WRT 205 is a class I have spent a great deal of time thinking about and developing further. Regardless of version, one of my primary goals for the course is to help students develop strong source evaluation skills: acquiring sources pertaining to a specific topic in addition to analyzing them and utilizing them effectively in their own writing. As a result, we spend time talking about information literacy but also the peer review research process and citational practices. Another important goal I have for this course is students learning how to communicate knowledge in different forms, how to make something “academic” more accessible to a non-academic audience, but also how to engage with non-academic knowledge with the same care as they learn to with academic research. The course trajectory usually begins with practicing source analysis before they move on to sustained research projects in the second and third phases of the course.
The first two times I taught the course I focused on writing and technology. These versions started students off with a unit where they practices critical, rhetorical summaries of shared readings. With this practice they then put together a list of sources into the form of a hashtag syllabus (an assignment I was introduced to by another CCR student who was working with twitter). What was interesting about this second unit project is that it not only takes the place of an annotated bibliography, it also asks them to think about how sources are put together in ways that are less obvious with this more traditional research genre. This deeper analysis is important to their final project which asks them to design a different, multimodal project informed by this research (i.e. video essays, podcasts, infographics, etc).
What I liked about these first two iterations were the discussions about source-use that these nontraditional research genres made space for. The second time I taught the course, I realized students needed more guidance in evaluating sources for credibility and to be more attentive to the evidence used by both academic and popular sources to further their claims. In my most current iteration of the course, I have student examine intertextuality as a concept analogous with research: popular culture “references” other “texts” in the same way that research papers reference other sources. In examining the way that popular culture, notably hip hop music, “cites its sources” students are able to discuss the different reasons various writers include other sources of information in their writing (both academic and non-academic): to establish credibility of their own, to borrow the credibility of the another writer, to contextualize their contributions in a larger discussion, to fill in gaps in knowledge, etc.
The first unit for the current iteration of this course has students working through hip hop literacies as an analog to research literacies, notably ideas of “sampling” as remixing and building new ideas from previously established thinkers and writers (which is what a scholar does when they cite sources). Students learn how to apply rhetorical and genre analyses to texts in order to develop a popular culture review in conjunction with personal opinion and experiences.
The second unit has students delve more into intertextuality as a concept: how texts (broadly defined to include films, research, songs, games, etc.) rely on other texts to create meaning. Students build on their work from unit 1 and explore how research and writing is situated in social, historical political, and rhetorical contexts. They conduct sustained research on the contexts their chosen popular culture artifacts are situated in to which their artifact’s intertextual connections are a good starting point. Assembling a curated list of academic and popular sources, students then use this secondary research to expand their arts review from unit 1 to include social, cultural, and historical context.

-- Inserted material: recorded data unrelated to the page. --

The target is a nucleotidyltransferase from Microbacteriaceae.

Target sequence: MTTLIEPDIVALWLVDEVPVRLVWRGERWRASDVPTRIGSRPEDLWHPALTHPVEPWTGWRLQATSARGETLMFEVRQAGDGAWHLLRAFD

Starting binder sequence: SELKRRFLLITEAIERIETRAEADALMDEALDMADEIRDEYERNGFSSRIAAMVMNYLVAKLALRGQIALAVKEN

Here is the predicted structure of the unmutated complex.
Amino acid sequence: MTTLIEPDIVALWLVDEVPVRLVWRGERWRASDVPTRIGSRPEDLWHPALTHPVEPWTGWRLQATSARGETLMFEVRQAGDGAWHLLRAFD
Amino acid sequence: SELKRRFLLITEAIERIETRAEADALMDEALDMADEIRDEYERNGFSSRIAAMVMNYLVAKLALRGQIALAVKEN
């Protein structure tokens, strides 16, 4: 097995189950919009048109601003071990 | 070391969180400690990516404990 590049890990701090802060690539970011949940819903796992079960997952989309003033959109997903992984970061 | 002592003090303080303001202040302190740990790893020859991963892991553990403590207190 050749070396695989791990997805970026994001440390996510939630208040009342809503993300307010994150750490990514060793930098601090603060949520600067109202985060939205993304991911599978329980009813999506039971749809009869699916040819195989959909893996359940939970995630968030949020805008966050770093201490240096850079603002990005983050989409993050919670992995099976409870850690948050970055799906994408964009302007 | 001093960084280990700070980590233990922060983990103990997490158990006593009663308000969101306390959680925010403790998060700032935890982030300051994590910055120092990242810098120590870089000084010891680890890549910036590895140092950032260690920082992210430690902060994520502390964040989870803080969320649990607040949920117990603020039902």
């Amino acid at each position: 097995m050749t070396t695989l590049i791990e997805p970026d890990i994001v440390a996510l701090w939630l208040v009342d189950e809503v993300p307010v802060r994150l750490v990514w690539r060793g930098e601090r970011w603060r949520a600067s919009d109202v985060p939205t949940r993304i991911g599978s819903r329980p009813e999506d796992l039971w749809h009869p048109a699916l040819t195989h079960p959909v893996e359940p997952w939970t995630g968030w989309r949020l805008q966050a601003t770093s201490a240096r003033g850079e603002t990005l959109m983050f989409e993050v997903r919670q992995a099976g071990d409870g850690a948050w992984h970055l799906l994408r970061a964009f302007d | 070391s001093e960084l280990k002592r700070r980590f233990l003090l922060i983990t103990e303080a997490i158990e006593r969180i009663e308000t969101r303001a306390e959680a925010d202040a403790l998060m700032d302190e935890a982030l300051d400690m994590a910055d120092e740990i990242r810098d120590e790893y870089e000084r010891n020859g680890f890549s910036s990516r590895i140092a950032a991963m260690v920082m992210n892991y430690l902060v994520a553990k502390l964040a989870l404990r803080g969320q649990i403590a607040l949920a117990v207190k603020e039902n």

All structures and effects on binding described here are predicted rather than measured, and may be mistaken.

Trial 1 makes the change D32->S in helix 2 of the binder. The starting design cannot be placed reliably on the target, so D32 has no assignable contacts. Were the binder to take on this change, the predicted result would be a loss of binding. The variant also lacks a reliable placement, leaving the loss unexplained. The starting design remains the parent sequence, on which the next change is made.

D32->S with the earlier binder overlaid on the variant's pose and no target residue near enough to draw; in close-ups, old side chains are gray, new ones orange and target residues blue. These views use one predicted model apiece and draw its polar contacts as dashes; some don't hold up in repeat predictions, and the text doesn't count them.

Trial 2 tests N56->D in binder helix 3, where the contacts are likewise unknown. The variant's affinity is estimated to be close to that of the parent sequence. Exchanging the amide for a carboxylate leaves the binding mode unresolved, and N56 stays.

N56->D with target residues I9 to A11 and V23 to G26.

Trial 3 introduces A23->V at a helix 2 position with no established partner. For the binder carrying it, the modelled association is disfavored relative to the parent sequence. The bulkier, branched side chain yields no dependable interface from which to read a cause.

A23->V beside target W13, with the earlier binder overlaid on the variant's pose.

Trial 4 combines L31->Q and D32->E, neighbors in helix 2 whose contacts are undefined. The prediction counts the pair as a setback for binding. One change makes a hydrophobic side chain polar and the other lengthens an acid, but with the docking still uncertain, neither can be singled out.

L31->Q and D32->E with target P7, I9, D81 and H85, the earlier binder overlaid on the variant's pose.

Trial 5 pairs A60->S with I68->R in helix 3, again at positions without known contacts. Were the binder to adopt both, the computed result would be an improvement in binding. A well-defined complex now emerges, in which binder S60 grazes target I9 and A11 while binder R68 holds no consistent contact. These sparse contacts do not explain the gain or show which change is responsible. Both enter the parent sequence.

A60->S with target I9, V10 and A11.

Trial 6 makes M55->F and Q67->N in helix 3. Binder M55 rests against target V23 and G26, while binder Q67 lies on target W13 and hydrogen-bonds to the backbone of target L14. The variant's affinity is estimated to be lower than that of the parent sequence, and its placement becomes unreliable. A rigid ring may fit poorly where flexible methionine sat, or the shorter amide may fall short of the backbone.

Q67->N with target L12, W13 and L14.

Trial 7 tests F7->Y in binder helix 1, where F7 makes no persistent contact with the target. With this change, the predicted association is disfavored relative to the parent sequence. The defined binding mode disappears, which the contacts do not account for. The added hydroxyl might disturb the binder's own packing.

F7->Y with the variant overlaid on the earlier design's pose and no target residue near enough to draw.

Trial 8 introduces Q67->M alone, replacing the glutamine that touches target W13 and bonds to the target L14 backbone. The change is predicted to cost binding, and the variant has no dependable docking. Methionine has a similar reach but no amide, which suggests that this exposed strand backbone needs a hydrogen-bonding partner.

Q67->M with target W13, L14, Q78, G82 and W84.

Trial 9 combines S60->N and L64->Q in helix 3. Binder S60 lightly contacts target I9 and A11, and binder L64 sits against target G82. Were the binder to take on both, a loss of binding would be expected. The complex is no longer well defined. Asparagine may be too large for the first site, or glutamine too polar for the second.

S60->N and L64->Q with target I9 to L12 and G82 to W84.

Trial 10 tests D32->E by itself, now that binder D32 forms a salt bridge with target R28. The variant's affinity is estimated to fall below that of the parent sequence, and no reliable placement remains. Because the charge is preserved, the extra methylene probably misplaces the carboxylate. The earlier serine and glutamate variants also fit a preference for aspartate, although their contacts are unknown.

The third unit asks students to conduct original, primary research, work that builds on their project from unit 2. They design and implement a research plan that contributes to the topics/contexts addressed in their developing arts review. This unit also discusses the importance of audience and access, the importance of finding different ways of communicating knowledge and information to different audiences. They then choose a different medium for their project, “remediating” their arts review into a genre that is more accessible for their chosen audience.
These three units together help students to learn that research is social and situated process, one shaped by the researchers methods, contexts, processes. Student also learn that far more than academics conduct research, intertextuality opens a way to see how our daily communication and information acquisition relies on the ideas we borrow/obtain from other people.